Казалось, Елизавета Сегизмундовна так ничего и не скажет, повернётся, уйдёт, оскорблённая его тоном. Но она всё-таки ответила, чеканя слова:
– Не понимаю, о чём ты говоришь. Но справедливости ради скажу: да, мы, взрослые, тоже иногда лжём. Но эта ложь во спасение. Например, умирающему никогда не говорят, что он завтра умрёт. Это негуманно. То есть гуманная ложь во благо человека возможна. К сожалению, тебе это пока понять не дано.
– Значит, я вам как умирающий? Да? Неизлечимо больной? Да?

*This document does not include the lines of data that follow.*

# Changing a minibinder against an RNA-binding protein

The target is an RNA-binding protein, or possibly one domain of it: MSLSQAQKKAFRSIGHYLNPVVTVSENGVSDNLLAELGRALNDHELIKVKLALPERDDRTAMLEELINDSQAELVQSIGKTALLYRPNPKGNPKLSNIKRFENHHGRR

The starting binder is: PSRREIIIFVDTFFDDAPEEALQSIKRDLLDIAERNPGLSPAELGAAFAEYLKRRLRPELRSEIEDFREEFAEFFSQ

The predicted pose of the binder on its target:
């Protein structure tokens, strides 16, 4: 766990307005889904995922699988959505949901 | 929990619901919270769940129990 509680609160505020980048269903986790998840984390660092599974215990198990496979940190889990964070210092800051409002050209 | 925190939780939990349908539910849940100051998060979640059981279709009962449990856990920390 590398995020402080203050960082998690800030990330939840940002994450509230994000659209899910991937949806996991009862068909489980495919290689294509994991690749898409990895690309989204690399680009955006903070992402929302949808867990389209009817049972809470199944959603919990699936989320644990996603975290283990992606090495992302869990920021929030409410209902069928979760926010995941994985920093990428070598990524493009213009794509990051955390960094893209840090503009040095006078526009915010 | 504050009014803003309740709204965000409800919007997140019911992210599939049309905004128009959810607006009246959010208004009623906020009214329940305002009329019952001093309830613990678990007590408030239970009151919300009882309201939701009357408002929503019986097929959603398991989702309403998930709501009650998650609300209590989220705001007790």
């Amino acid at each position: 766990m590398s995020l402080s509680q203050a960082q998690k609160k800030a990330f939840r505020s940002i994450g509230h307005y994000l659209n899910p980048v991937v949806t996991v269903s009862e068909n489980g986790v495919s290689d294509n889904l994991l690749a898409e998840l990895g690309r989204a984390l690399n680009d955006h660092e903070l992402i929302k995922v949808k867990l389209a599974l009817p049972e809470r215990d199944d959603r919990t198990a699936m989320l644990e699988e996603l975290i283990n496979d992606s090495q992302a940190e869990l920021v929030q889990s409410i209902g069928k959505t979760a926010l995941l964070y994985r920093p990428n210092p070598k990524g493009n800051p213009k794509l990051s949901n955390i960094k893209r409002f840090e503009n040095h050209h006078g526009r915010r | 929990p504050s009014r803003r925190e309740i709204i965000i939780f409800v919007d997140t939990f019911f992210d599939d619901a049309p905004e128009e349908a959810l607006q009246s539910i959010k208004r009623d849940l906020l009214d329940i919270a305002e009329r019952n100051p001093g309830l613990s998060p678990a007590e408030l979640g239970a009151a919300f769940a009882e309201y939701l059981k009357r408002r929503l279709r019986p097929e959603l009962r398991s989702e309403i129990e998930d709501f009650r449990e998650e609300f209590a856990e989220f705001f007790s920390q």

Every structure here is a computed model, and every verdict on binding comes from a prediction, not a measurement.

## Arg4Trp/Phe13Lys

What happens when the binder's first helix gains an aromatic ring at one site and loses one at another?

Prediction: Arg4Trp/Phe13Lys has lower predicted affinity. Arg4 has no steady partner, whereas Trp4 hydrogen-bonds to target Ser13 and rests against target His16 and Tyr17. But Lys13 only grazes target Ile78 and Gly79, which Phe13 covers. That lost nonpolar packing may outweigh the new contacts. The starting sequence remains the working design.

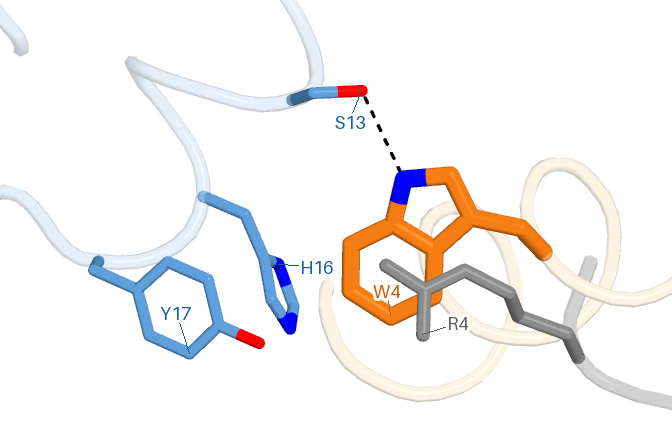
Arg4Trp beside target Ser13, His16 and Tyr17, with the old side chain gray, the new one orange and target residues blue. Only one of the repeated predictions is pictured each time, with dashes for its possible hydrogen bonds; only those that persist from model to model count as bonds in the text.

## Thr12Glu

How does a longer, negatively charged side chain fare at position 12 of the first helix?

Нет, не знал он, какую иезуитскую школу полемики прошла его мнимая «мама Лиза», ответившая ему с той же непоколебимой стойкостью, с какой на всех собраниях и совещаниях отвечала своим оппонентам:
– Не стоит так себя выпячивать, Виталий. Мы все, тебя окружающие, смертны и когда-нибудь умрём. Поэтому мы должны уже сейчас беречь друг друга.